Task item:
From the listing below, copy each line that contains the word "does".

Entries supplied:

Start of Block

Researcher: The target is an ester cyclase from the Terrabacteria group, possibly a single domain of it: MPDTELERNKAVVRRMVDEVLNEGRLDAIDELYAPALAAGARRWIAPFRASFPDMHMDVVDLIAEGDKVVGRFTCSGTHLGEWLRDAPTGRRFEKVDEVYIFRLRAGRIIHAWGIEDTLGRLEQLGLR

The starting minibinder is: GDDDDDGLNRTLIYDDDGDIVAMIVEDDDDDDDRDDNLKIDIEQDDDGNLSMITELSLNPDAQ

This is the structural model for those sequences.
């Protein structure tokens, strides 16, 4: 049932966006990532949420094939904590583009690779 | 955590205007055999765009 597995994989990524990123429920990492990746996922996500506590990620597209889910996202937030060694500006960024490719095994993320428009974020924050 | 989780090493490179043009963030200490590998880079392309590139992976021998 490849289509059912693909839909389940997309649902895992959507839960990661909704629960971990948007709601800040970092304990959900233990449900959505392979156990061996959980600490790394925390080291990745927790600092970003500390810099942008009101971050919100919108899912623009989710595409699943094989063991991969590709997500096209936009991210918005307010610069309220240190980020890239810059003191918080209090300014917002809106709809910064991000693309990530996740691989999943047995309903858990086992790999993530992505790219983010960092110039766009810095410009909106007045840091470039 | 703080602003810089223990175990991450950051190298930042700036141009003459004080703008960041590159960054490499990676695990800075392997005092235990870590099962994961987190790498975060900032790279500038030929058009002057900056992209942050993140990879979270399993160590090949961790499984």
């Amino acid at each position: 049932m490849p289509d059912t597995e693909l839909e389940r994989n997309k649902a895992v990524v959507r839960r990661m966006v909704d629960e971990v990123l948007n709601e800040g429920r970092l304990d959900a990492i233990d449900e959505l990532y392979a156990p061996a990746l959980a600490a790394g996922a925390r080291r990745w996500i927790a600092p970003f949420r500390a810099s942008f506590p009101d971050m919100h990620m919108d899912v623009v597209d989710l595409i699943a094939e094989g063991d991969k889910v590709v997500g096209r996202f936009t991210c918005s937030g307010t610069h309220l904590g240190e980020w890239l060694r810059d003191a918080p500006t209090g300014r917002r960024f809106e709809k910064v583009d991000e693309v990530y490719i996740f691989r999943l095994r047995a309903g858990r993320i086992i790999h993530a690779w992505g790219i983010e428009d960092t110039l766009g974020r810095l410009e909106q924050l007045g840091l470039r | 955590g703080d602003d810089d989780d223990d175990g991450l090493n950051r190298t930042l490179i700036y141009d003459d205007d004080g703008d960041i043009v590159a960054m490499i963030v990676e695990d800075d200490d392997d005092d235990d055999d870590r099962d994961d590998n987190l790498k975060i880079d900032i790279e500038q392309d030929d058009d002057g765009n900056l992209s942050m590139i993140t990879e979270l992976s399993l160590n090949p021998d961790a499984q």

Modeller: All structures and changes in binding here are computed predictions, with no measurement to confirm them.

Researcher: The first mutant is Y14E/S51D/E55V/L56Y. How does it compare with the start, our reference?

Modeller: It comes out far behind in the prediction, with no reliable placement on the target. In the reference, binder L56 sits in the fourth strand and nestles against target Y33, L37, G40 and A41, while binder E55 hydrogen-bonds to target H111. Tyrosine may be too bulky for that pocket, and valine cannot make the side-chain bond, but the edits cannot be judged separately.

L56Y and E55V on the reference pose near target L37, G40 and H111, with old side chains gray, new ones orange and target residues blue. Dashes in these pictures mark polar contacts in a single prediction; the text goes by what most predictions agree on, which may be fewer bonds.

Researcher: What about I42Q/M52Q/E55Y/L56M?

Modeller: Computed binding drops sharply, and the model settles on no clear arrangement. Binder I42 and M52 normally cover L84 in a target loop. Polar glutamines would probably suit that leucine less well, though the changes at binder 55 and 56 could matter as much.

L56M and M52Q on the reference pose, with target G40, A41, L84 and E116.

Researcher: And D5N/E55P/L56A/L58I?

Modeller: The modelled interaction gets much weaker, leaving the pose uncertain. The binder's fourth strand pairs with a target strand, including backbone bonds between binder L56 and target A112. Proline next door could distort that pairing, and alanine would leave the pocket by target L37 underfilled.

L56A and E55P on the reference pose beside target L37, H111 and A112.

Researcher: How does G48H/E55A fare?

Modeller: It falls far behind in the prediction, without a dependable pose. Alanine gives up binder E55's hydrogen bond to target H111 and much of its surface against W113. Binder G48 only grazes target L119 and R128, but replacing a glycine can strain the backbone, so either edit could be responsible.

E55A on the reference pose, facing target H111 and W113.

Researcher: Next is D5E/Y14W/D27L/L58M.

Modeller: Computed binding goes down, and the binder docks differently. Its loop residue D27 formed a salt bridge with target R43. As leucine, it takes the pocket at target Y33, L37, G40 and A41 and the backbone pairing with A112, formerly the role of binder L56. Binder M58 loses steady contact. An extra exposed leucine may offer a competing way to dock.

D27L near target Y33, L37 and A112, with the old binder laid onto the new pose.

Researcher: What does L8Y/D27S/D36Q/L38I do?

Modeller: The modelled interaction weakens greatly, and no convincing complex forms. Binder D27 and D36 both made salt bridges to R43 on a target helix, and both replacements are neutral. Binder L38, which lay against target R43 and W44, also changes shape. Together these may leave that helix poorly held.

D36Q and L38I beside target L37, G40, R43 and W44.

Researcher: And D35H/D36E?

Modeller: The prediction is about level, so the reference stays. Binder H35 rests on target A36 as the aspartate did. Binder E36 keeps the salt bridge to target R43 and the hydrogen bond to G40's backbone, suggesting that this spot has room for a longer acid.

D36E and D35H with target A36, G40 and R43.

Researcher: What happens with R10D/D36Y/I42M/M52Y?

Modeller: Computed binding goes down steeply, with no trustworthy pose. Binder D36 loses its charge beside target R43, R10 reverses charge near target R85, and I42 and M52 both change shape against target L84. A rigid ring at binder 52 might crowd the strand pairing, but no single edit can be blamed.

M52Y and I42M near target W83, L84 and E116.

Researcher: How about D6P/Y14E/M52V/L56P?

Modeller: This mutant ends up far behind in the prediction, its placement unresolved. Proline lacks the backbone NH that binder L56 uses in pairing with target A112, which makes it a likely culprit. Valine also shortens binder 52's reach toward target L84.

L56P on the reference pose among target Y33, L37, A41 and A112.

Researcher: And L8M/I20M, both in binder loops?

End of Block

Task response:
Researcher: The first mutant is Y14E/S51D/E55V/L56Y. How does it compare with the start, our reference?
Researcher: How does G48H/E55A fare?
Researcher: What does L8Y/D27S/D36Q/L38I do?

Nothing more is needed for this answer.